◆ ASSIGNMENT ◆
Print the data exactly as written, line for line, and leave its pictures behind.

[Records from a data collection]
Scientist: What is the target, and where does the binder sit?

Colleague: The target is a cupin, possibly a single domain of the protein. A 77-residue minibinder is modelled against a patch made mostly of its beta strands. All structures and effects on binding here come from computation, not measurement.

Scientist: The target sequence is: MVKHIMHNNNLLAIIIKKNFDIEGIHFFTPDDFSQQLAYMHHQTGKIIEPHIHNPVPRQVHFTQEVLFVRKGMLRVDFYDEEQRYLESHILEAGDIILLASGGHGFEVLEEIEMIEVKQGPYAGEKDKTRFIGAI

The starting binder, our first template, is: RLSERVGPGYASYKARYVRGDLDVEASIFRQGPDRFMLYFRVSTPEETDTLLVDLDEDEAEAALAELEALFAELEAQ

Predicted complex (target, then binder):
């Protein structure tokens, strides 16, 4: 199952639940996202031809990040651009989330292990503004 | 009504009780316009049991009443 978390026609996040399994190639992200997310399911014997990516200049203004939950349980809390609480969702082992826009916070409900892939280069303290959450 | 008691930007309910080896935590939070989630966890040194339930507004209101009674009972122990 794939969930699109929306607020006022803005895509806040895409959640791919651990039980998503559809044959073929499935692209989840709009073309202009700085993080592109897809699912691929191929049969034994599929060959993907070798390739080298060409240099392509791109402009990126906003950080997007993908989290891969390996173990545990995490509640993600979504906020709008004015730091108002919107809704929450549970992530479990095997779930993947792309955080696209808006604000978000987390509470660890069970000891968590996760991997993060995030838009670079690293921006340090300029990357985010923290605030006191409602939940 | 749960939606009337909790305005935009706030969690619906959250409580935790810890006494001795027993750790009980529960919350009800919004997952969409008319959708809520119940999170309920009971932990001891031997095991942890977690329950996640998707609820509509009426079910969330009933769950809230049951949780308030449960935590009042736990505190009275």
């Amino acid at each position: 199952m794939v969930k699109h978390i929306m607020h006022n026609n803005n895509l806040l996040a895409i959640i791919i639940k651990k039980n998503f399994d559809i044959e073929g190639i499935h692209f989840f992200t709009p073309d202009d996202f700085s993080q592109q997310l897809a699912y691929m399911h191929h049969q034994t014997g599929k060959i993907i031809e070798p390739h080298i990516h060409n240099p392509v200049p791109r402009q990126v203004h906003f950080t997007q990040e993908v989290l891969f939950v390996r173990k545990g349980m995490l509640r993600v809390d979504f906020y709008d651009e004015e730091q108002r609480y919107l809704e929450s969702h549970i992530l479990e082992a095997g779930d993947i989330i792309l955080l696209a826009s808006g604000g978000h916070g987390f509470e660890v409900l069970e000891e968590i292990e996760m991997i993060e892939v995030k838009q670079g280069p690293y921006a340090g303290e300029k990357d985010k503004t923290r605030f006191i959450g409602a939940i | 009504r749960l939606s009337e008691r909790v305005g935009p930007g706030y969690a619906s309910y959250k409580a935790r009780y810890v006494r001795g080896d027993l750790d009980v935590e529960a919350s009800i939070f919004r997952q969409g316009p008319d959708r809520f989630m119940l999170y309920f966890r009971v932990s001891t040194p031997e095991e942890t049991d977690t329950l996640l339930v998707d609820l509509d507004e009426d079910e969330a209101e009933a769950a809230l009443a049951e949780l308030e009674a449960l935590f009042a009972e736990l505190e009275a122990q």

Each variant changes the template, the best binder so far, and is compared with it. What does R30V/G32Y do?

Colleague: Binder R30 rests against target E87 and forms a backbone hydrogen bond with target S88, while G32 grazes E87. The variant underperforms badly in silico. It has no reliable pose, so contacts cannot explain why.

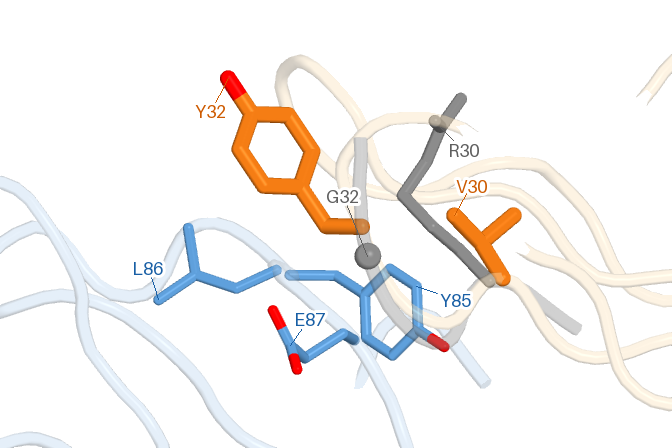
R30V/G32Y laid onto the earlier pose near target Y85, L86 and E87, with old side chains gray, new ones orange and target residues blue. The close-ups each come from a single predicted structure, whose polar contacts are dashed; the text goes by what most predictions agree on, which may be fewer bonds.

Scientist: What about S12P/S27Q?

◆ YOUR SOLUTION ◆
Scientist: What is the target, and where does the binder sit?

Colleague: The target is a cupin, possibly a single domain of the protein. A 77-residue minibinder is modelled against a patch made mostly of its beta strands. All structures and effects on binding here come from computation, not measurement.

Scientist: The target sequence is: MVKHIMHNNNLLAIIIKKNFDIEGIHFFTPDDFSQQLAYMHHQTGKIIEPHIHNPVPRQVHFTQEVLFVRKGMLRVDFYDEEQRYLESHILEAGDIILLASGGHGFEVLEEIEMIEVKQGPYAGEKDKTRFIGAI

The starting binder, our first template, is: RLSERVGPGYASYKARYVRGDLDVEASIFRQGPDRFMLYFRVSTPEETDTLLVDLDEDEAEAALAELEALFAELEAQ

Predicted complex (target, then binder):
């Protein structure tokens, strides 16, 4: 199952639940996202031809990040651009989330292990503004 | 009504009780316009049991009443 978390026609996040399994190639992200997310399911014997990516200049203004939950349980809390609480969702082992826009916070409900892939280069303290959450 | 008691930007309910080896935590939070989630966890040194339930507004209101009674009972122990 794939969930699109929306607020006022803005895509806040895409959640791919651990039980998503559809044959073929499935692209989840709009073309202009700085993080592109897809699912691929191929049969034994599929060959993907070798390739080298060409240099392509791109402009990126906003950080997007993908989290891969390996173990545990995490509640993600979504906020709008004015730091108002919107809704929450549970992530479990095997779930993947792309955080696209808006604000978000987390509470660890069970000891968590996760991997993060995030838009670079690293921006340090300029990357985010923290605030006191409602939940 | 749960939606009337909790305005935009706030969690619906959250409580935790810890006494001795027993750790009980529960919350009800919004997952969409008319959708809520119940999170309920009971932990001891031997095991942890977690329950996640998707609820509509009426079910969330009933769950809230049951949780308030449960935590009042736990505190009275």
């Amino acid at each position: 199952m794939v969930k699109h978390i929306m607020h006022n026609n803005n895509l806040l996040a895409i959640i791919i639940k651990k039980n998503f399994d559809i044959e073929g190639i499935h692209f989840f992200t709009p073309d202009d996202f700085s993080q592109q997310l897809a699912y691929m399911h191929h049969q034994t014997g599929k060959i993907i031809e070798p390739h080298i990516h060409n240099p392509v200049p791109r402009q990126v203004h906003f950080t997007q990040e993908v989290l891969f939950v390996r173990k545990g349980m995490l509640r993600v809390d979504f906020y709008d651009e004015e730091q108002r609480y919107l809704e929450s969702h549970i992530l479990e082992a095997g779930d993947i989330i792309l955080l696209a826009s808006g604000g978000h916070g987390f509470e660890v409900l069970e000891e968590i292990e996760m991997i993060e892939v995030k838009q670079g280069p690293y921006a340090g303290e300029k990357d985010k503004t923290r605030f006191i959450g409602a939940i | 009504r749960l939606s009337e008691r909790v305005g935009p930007g706030y969690a619906s309910y959250k409580a935790r009780y810890v006494r001795g080896d027993l750790d009980v935590e529960a919350s009800i939070f919004r997952q969409g316009p008319d959708r809520f989630m119940l999170y309920f966890r009971v932990s001891t040194p031997e095991e942890t049991d977690t329950l996640l339930v998707d609820l509509d507004e009426d079910e969330a209101e009933a769950a809230l009443a049951e949780l308030e009674a449960l935590f009042a009972e736990l505190e009275a122990q």

Each variant changes the template, the best binder so far, and is compared with it. What does R30V/G32Y do?

Colleague: Binder R30 rests against target E87 and forms a backbone hydrogen bond with target S88, while G32 grazes E87. The variant underperforms badly in silico. It has no reliable pose, so contacts cannot explain why.

R30V/G32Y laid onto the earlier pose near target Y85, L86 and E87, with old side chains gray, new ones orange and target residues blue. The close-ups each come from a single predicted structure, whose polar contacts are dashed; the text goes by what most predictions agree on, which may be fewer bonds.

Scientist: What about S12P/S27Q?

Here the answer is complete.